I assembled the machine and started the "Descaling program" with 500 ml descaling agent in the water tank. Afterwards I was running some clean water through the machine, before I made myself an espresso. Another unit saved from the scrapheap!


Here are the parts laid out after I had cleaned them.

11 October 2016

VW Golf 3, smoke coming from the steering column.

A small amount of smoke was coming out between the steering wheel and the instrument cluster. It smelled like plastic melting.




I suspected it was the ignition switch, which later turned out to be the case.

I disconnected the battery and removed the 2 Philips screws keeping the 2 plastic covers around the steering column.

Using a 13 mm. wrench and socket, I removed the bolt holding the steering column to the U-joint. (Green circles)



The bolt look like this:



On the left hand side there is a golden bolt which is keeping the steering column to the dashboard. (Green circle). I cut a trace in it to make it easier to remove.



Disconnect all the electric connectors. There are 3 connectors on each side plus the brown plastic ring around the ignition lock.

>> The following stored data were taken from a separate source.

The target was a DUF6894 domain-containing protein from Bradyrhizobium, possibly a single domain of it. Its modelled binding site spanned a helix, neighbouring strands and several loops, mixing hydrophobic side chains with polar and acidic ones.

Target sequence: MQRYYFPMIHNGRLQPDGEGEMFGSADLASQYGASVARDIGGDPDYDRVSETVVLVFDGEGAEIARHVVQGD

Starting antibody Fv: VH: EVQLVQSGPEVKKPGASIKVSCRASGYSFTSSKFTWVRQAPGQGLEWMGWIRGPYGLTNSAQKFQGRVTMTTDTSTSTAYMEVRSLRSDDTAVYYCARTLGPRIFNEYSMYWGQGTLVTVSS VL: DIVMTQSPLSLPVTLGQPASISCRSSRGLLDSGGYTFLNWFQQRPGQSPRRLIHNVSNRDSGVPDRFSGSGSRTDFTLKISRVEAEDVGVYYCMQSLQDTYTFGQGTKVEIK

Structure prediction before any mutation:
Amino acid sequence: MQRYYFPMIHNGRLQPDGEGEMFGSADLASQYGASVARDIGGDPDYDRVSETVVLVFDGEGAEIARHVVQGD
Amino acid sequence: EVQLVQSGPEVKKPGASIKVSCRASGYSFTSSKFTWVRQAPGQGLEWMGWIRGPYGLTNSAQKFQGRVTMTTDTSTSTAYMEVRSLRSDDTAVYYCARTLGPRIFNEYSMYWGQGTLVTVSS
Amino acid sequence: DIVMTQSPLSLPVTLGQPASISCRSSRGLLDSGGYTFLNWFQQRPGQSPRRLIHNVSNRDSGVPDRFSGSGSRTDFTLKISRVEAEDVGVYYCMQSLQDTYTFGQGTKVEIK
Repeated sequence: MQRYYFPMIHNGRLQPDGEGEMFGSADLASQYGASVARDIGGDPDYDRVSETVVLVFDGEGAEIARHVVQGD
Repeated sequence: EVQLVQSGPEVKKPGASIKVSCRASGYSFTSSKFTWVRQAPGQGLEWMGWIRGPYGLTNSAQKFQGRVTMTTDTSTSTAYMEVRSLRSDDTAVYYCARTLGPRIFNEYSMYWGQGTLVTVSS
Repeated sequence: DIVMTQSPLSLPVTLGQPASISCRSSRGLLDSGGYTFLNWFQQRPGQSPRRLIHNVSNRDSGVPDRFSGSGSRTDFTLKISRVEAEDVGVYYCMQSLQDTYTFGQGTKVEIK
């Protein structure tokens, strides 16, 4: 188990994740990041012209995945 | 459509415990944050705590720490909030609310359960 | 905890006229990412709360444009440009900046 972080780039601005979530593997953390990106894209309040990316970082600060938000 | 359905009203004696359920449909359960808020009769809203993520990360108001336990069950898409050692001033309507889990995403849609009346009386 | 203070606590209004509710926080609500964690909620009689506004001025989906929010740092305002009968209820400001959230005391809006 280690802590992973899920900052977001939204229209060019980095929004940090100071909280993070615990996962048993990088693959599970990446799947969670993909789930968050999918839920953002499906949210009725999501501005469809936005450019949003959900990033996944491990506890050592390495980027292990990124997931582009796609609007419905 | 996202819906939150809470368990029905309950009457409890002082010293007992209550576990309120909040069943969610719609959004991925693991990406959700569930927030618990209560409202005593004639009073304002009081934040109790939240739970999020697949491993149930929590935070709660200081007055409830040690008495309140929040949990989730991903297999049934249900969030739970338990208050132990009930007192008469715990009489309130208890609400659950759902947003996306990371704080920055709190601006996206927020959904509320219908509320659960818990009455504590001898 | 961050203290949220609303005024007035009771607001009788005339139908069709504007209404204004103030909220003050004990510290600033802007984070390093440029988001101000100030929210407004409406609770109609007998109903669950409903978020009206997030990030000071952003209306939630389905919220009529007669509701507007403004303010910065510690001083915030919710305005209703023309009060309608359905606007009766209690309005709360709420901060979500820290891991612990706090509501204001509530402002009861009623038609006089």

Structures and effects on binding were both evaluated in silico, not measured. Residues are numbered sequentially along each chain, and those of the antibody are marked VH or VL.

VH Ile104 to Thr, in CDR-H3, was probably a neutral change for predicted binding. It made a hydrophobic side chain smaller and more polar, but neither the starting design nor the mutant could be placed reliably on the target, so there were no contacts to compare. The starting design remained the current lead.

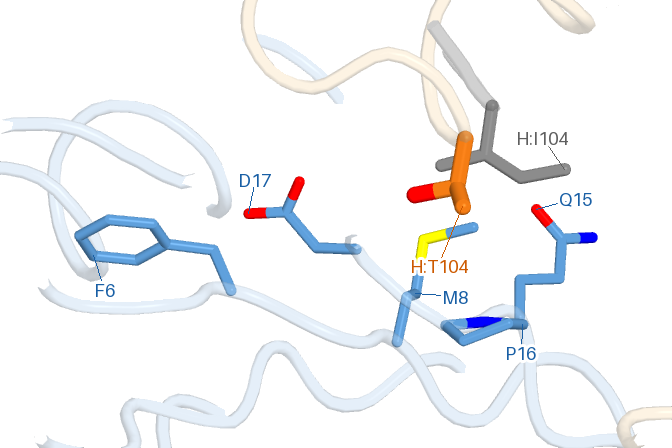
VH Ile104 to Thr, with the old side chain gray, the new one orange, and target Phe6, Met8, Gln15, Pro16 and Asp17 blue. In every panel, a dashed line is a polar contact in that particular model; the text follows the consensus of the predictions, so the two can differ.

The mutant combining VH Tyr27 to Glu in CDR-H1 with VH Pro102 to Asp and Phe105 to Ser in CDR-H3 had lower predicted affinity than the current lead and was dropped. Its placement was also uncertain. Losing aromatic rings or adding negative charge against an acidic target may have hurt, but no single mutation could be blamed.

You can now pull the steering column and steering wheel out: Everything will be in one piece.

There is a Philips screw holding the ignition switch in place. (Green circle)


The new switch is to the right. Part number: 6N0905865


I opened the old switch and sure enough, the contacts where burned. (Green circles)







3 February 2016

Hattrick R1 Run threadmill

The treadmill belt stopped completely  after stopping and starting for a few times. 

It was the time for getting out my trusted multimeter and some tools.



The display and control panel was still working as normal.



I removed the plastic panel (kept in place by 8 Philips screws) covering the motor and control circuit board.

The first I set out to do was to test if the motor was still working. I disconnected the black (-) and red (+) wire from the circuit board.


I connected my multimeter directly to the motor.


With the multimeter set to Ohm it should read 0 Ohm or close to 0. It did in my case so I went on to the next test.


With the multimeter set to VDC, I rotated the motor quickly by hand. If the motor is working it should give some voltage reading from the display of the multimeter. It did in my case so I went on to the next test.


I connected the motor directly to a car battery. The motor was turning. My conclusion was then, that the motor was working as it should and the controller circuit board had to be the problem.


I removed the controller from the treadmill by undoing 4 Philips screws (red circles) ,removing the 2 wires for the motor (light blue circles) and 2 power wires (green circles).


At the rear of the controller circuit board I found a broken leg on one of the components (red circle). Because of the weight of the component and the fact that it was not fixed to the circuit board I am sure that vibrations from running on the treadmill had caused the fault.


Before soldering it back on I glued it to the circuit board using a glue gun (melted glue). Hopefully that component will not make any more trouble in the future.